BEGIN Available records
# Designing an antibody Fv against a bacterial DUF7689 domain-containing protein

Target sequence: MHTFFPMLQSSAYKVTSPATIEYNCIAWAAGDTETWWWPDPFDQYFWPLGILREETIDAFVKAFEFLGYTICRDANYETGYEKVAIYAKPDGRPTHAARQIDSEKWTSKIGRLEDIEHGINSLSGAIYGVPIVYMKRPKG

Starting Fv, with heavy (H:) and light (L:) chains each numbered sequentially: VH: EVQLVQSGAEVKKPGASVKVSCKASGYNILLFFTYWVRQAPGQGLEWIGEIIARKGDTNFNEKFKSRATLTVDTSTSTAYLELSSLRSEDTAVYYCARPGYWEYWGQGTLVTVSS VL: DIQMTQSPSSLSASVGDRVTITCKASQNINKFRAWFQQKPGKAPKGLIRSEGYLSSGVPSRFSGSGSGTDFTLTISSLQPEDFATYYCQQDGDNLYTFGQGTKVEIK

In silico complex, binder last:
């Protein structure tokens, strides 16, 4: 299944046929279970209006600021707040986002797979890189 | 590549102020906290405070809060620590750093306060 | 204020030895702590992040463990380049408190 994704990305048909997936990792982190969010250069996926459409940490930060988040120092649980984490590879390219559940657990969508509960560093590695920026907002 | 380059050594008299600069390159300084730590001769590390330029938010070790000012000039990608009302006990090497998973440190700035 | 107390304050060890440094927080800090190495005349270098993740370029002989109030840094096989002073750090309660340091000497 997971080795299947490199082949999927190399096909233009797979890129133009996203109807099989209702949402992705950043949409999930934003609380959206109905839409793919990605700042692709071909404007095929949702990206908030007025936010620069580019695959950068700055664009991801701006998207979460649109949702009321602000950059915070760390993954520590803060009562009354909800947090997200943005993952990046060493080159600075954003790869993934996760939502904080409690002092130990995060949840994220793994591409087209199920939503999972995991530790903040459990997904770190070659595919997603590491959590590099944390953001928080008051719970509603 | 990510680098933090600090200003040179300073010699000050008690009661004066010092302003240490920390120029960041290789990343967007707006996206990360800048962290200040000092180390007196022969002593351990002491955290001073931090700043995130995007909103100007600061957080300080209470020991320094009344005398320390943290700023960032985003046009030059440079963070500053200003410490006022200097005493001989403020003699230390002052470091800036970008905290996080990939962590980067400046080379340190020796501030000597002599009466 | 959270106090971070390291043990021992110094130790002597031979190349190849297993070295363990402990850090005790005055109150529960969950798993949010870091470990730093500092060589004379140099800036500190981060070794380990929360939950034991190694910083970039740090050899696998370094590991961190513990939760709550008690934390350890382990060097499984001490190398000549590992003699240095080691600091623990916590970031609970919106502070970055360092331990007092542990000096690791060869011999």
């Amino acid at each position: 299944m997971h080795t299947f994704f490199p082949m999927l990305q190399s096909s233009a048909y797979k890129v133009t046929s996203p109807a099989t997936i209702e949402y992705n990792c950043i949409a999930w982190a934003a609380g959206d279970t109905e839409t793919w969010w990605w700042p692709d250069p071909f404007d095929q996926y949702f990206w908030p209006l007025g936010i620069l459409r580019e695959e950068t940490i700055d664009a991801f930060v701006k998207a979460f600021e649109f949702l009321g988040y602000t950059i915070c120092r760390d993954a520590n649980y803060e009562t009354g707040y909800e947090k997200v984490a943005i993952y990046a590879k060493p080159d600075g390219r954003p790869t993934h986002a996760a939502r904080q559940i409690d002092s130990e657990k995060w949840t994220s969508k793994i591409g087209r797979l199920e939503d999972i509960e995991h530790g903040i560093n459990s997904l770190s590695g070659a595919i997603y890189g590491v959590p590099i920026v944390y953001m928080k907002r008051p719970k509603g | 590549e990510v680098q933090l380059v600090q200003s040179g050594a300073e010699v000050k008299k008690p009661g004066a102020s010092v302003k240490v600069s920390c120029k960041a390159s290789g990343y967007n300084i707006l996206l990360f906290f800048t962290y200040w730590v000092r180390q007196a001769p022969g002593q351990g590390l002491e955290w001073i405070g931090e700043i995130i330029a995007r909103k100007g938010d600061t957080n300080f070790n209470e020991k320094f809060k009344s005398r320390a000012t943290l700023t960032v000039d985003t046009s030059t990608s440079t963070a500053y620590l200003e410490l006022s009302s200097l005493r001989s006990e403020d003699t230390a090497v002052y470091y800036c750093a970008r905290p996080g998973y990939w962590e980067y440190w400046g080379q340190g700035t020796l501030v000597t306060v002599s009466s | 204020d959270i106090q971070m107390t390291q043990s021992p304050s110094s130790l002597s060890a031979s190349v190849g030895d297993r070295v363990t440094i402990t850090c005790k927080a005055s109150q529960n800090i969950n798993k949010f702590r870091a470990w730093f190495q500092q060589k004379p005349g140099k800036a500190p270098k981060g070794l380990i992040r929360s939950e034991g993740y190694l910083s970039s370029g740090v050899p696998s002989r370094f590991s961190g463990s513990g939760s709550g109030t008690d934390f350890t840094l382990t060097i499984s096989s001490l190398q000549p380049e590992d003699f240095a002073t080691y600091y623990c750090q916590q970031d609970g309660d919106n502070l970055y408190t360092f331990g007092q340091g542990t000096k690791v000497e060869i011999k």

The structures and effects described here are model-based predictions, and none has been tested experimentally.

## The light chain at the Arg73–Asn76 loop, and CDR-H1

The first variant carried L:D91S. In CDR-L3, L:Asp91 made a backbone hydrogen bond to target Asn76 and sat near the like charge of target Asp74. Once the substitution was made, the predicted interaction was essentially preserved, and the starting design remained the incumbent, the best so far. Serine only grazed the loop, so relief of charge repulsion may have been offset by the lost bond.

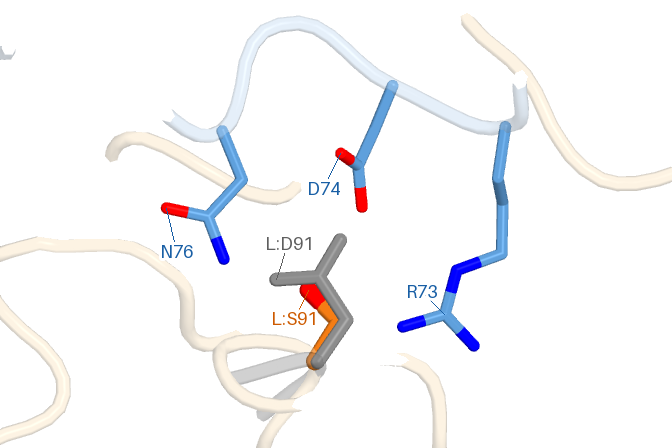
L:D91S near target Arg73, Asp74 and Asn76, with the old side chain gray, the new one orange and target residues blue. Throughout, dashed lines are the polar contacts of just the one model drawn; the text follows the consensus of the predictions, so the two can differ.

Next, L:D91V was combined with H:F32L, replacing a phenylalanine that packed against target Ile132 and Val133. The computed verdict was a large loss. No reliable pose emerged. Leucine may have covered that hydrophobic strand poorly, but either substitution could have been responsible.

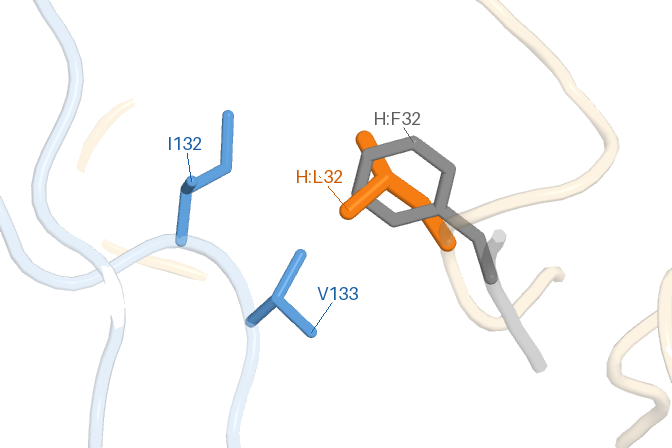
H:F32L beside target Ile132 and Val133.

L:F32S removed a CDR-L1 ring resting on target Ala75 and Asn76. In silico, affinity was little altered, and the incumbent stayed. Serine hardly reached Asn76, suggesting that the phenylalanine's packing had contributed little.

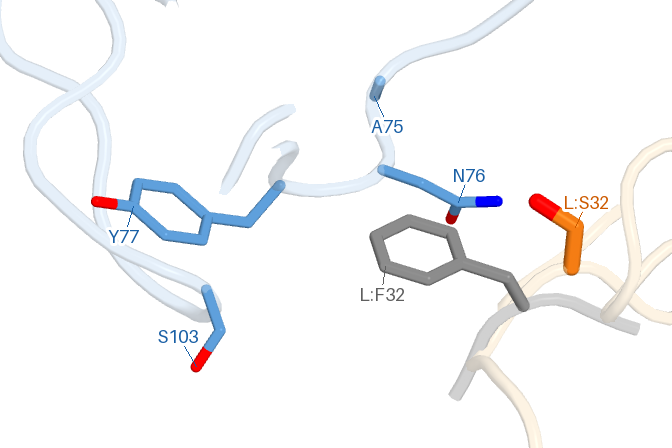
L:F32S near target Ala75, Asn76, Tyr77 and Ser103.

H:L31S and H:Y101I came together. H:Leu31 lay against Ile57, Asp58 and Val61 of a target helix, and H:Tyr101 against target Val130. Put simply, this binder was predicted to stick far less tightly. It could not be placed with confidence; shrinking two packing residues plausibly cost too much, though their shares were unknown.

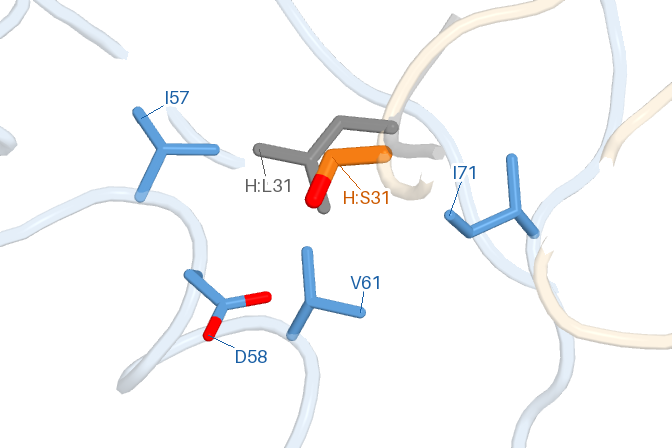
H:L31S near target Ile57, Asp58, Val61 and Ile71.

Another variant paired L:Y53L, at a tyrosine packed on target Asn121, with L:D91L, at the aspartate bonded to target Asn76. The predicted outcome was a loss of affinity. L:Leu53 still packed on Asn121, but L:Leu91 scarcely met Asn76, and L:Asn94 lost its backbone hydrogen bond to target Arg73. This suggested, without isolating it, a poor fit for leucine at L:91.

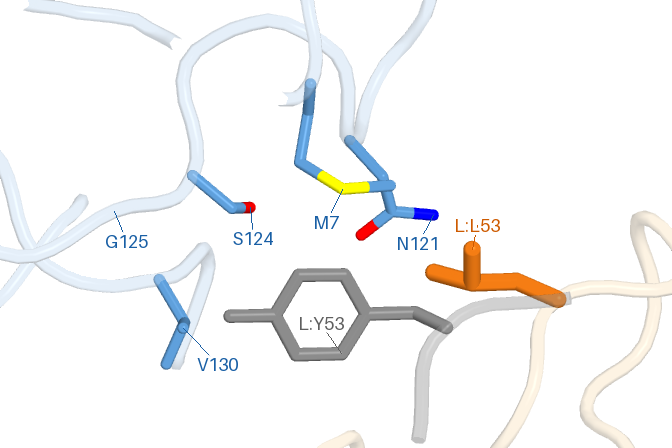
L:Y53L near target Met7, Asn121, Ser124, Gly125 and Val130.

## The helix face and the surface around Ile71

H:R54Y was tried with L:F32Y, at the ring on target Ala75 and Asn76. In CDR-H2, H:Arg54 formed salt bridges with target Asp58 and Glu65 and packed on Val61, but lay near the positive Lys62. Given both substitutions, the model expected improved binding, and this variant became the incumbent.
END Available records
Exercise requirements.
Nothing but the lines from the one containing "L:Y53L near target" through the end of the entries belongs in the answer; repeat them exactly.

Answer to this problem.
L:Y53L near target Met7, Asn121, Ser124, Gly125 and Val130.

## The helix face and the surface around Ile71

H:R54Y was tried with L:F32Y, at the ring on target Ala75 and Asn76. In CDR-H2, H:Arg54 formed salt bridges with target Asp58 and Glu65 and packed on Val61, but lay near the positive Lys62. Given both substitutions, the model expected improved binding, and this variant became the incumbent.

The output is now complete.